Indoor coverage is also supported by GSM and is achieved by using power splitters to deliver the radio signal from the antenna outdoors to a separate indoor antenna distribution system. This is typically deployed when a lot of call capacity is needed indoors, for example in shopping centres or airports. However, this is not a pre-requisite, since indoor coverage is also provided by in-building penetration of the radio signal.
The structure of a GSM network
The network behind the GSM system seen by the customer is large and complicated in order to provide all of the services which are required. It is divided into a number of sections and these are each covered in separate articles.
Subscriber Identity Module
One of the key features of GSM is the Subscriber Identity Module (SIM), commonly known as a SIM card. The SIM is a detachable smartcard containing the user's subscription information and phonebook. This allows the user to retain his information after switching handsets.

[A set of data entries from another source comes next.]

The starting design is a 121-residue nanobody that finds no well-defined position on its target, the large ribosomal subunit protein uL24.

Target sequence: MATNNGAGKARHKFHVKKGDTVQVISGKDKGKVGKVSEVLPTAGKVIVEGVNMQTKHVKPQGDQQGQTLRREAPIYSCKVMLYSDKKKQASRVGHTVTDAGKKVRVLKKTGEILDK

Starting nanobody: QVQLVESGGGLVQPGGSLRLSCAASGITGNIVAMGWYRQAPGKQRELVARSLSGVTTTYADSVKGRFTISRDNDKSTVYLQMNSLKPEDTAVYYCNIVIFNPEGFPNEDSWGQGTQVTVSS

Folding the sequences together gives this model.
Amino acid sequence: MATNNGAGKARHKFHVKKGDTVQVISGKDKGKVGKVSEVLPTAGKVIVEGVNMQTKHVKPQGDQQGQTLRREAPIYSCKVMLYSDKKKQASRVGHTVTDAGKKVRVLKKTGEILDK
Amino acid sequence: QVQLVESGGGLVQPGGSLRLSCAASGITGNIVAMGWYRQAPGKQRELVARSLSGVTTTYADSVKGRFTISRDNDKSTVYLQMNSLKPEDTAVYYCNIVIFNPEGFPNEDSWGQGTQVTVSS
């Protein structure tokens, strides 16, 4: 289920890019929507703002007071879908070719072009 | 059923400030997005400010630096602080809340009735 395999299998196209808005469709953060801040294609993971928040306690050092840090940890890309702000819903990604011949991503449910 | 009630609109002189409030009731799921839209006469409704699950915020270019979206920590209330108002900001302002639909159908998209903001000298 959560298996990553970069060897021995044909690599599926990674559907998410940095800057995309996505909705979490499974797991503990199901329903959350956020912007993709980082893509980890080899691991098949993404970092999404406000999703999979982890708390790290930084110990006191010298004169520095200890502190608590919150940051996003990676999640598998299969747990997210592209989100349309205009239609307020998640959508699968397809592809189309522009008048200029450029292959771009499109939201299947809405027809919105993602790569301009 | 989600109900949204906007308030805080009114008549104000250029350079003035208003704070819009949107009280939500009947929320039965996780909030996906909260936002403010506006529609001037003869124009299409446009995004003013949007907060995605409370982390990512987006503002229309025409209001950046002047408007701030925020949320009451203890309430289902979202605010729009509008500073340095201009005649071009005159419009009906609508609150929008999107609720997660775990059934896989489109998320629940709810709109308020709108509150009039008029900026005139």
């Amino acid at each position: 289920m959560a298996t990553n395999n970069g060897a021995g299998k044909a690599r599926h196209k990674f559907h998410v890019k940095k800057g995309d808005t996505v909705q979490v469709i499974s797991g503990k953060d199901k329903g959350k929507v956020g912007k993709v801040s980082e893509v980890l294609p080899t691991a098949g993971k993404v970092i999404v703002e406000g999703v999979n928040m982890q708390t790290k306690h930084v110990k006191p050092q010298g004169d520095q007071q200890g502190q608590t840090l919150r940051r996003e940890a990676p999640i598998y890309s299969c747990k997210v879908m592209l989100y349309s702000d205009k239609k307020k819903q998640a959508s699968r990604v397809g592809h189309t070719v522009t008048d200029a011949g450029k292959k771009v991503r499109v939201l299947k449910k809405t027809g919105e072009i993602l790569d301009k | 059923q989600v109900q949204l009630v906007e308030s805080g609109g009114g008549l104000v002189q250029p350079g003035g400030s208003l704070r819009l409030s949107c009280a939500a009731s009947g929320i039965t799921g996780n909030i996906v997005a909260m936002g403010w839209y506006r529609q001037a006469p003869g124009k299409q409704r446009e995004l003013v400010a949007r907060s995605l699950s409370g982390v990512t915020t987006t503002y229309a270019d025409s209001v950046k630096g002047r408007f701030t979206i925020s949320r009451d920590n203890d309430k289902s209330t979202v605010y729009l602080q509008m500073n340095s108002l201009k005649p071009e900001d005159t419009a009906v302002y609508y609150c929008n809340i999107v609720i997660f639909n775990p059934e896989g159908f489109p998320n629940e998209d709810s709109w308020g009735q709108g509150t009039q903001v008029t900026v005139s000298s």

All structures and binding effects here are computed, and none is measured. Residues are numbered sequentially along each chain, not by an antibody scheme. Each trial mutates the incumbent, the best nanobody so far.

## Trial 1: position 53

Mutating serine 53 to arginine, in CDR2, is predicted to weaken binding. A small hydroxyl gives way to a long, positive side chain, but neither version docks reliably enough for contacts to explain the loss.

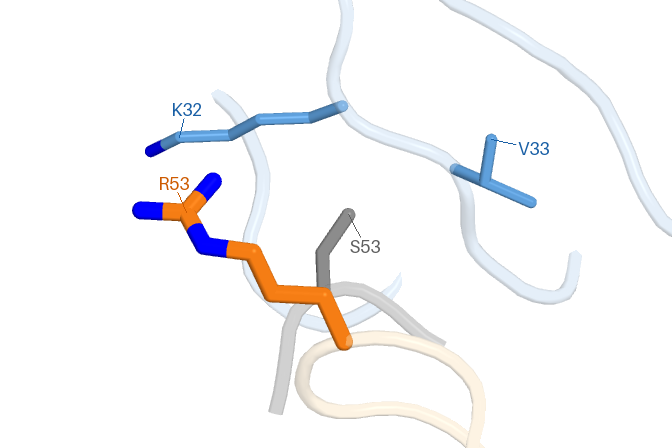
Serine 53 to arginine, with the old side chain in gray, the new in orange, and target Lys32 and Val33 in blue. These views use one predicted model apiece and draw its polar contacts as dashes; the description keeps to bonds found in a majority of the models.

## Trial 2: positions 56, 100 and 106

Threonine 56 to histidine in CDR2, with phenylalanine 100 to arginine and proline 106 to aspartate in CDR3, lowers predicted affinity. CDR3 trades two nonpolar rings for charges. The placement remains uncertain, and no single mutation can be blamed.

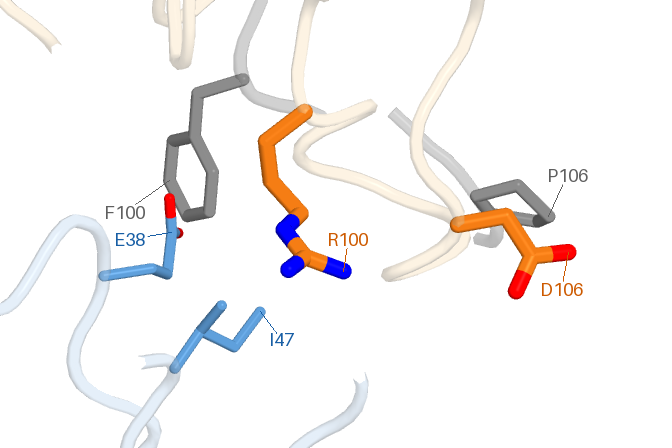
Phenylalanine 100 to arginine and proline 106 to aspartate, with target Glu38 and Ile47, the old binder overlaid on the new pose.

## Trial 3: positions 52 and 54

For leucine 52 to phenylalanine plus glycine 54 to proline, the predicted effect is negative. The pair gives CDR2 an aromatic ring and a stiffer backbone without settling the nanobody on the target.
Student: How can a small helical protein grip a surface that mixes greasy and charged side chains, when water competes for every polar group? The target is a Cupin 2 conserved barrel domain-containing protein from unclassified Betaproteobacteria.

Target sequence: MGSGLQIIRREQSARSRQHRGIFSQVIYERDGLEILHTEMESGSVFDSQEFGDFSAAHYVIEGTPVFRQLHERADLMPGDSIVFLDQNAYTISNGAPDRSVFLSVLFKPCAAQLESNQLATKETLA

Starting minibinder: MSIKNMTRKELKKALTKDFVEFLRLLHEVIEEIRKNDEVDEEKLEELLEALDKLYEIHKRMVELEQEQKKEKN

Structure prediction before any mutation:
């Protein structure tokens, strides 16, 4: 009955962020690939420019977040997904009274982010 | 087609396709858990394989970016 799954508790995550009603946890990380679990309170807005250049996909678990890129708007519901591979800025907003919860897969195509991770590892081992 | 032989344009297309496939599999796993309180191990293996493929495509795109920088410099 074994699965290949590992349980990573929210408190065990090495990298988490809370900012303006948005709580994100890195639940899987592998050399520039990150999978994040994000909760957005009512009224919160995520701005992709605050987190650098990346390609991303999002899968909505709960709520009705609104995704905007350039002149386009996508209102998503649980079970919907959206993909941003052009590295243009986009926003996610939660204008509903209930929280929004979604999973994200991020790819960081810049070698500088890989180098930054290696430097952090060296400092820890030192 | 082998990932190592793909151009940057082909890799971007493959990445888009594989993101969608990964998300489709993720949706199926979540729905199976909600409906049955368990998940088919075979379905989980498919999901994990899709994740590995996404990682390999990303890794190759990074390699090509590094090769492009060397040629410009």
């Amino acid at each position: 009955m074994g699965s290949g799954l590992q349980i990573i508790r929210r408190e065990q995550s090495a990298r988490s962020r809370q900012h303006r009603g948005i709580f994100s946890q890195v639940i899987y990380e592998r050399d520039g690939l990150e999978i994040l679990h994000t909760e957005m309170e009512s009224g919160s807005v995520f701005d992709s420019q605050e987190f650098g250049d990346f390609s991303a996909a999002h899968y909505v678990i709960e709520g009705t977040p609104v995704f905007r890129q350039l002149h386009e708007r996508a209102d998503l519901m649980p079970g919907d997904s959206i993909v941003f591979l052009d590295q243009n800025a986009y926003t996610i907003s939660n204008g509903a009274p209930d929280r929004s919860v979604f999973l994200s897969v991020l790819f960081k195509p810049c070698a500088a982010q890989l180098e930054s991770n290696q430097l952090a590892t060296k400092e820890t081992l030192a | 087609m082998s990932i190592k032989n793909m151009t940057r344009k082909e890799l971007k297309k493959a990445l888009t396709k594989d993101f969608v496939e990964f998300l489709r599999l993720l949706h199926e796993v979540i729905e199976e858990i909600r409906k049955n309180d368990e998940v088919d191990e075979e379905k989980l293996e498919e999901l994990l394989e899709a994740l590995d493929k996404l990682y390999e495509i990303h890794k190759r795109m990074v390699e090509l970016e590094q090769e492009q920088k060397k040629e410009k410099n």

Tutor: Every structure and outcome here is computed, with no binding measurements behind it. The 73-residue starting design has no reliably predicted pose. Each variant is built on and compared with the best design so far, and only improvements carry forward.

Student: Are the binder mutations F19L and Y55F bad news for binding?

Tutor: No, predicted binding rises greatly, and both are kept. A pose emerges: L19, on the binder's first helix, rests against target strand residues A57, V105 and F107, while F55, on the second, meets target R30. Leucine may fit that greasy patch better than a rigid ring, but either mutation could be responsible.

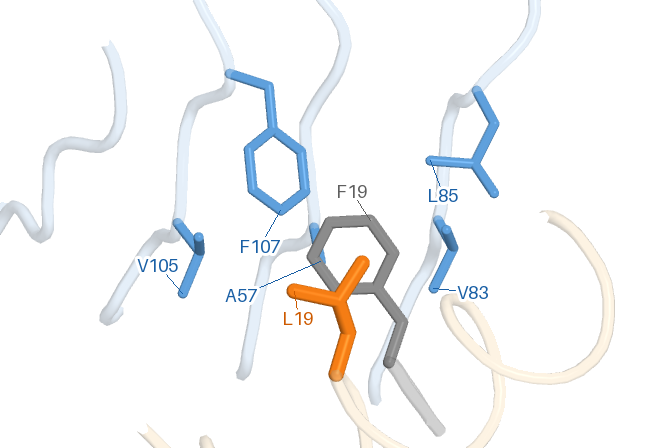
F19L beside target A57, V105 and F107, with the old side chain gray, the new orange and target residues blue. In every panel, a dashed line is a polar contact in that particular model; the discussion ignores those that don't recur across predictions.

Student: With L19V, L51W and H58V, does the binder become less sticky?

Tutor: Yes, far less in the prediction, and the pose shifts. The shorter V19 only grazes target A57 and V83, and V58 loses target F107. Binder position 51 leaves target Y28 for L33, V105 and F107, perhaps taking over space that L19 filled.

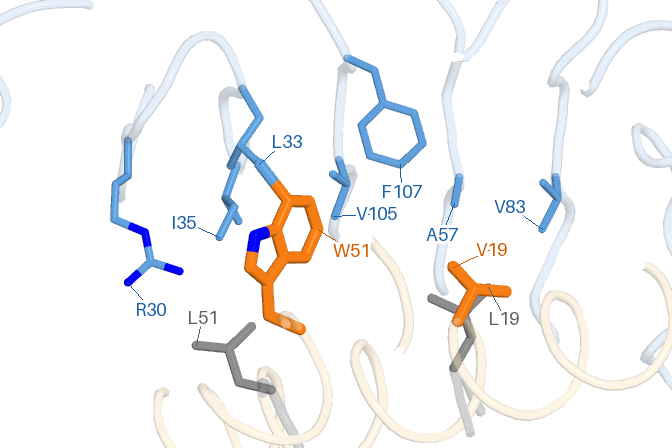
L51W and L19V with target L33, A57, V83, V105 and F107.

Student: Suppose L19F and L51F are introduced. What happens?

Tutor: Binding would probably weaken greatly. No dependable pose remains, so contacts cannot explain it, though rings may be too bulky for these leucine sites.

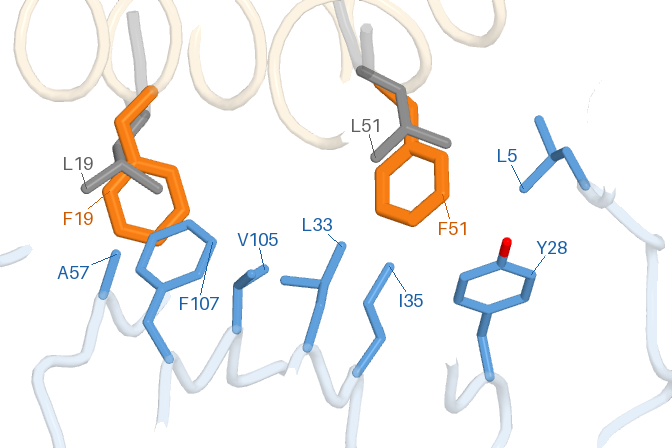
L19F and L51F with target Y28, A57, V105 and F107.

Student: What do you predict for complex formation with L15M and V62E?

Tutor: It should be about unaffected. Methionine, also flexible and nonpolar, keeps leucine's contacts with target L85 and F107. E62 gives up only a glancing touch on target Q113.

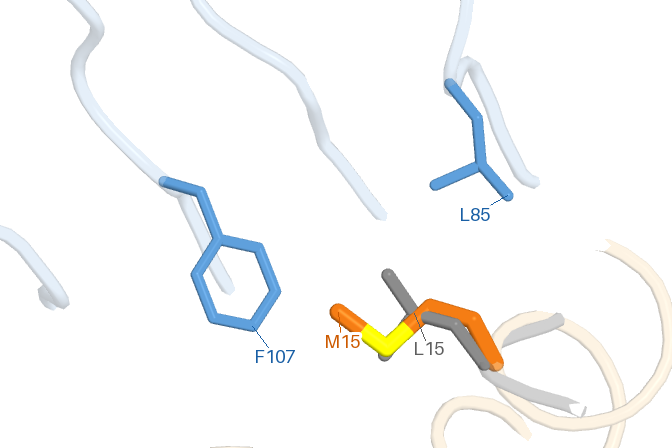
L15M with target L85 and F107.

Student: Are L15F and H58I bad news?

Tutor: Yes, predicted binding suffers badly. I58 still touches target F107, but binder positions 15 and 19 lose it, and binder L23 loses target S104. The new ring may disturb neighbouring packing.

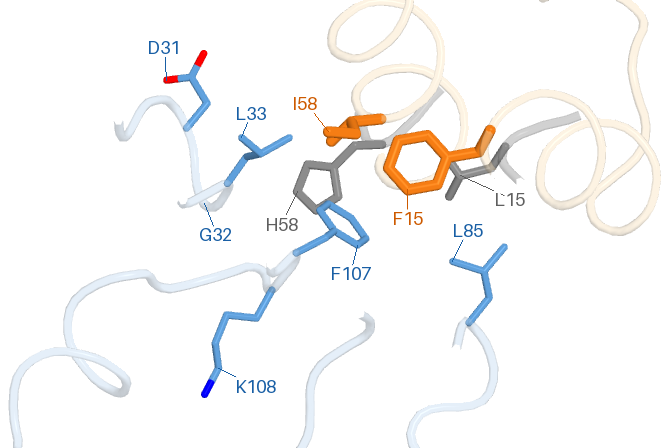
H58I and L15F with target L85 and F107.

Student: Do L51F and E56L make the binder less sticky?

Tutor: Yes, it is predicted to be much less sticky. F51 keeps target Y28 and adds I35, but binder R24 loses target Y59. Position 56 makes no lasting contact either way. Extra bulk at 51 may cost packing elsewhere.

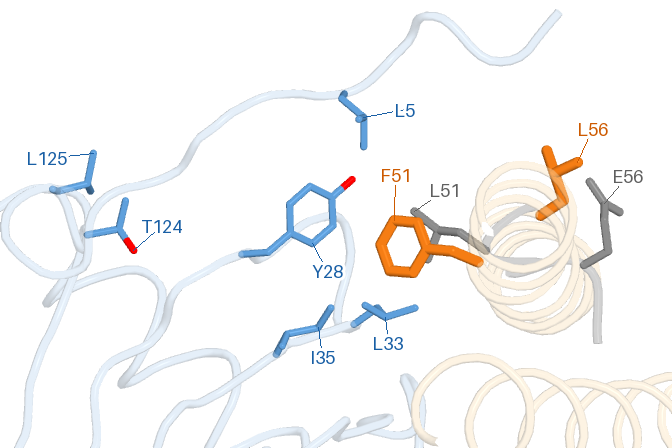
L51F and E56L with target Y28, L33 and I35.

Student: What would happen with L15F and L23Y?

Alternatively, the user can also change operators while retaining the handset simply by changing the SIM. Some operators will block this by allowing the phone to use only a single SIM, or only a SIM issued by them; this practice is known as SIM locking, and is illegal in some countries.
In the USA and Europe, most operators lock the mobiles they sell. This is done because the price of the mobile phone is usually subsidised with revenue from subscriptions and operators want to try to avoid subsidising competitor's mobiles. A subscriber can usually contact the provider to remove the lock for a fee (which operators sometimes try to claim to be ignorant of), utilize private services to remove the lock, or make use of ample software and websites available on the Internet to unlock the handset themselves. Some providers in the USA, such as T-Mobile and Cingular, will unlock the phone for free if the customer has held an account for a certain period. Third party unlocking services exist that are often quicker and lower cost than that of the operator. In most countries removing the lock is legal.
GSM was designed with a moderate level of security. The system was designed to authenticate the subscriber using shared-secret cryptography. Communications between the subscriber and the base station can be encrypted. The development of UMTS introduces an optional USIM, that uses a longer authentication key to give greater security, as well as mutually authenticating the network and the user - whereas GSM only authenticated the user to the network (and not vica versa). The security model therefore offers confidentiality and authentication, but limited authorization capabilities, and no non-repudiation.
GSM uses several cryptographic algorithms for security. The A5/1 and A5/2 stream ciphers are used for ensuring over-the-air voice privacy. A5/1 is a stronger algorithm used within Europe; A5/2 is weaker and used in other countries. Serious weaknesses have been found in both algorithms, and it is possible to break A5/2 in real-time in a ciphertext-only attack. The system supports multiple algorithms so operators may replace that cipher with a stronger one.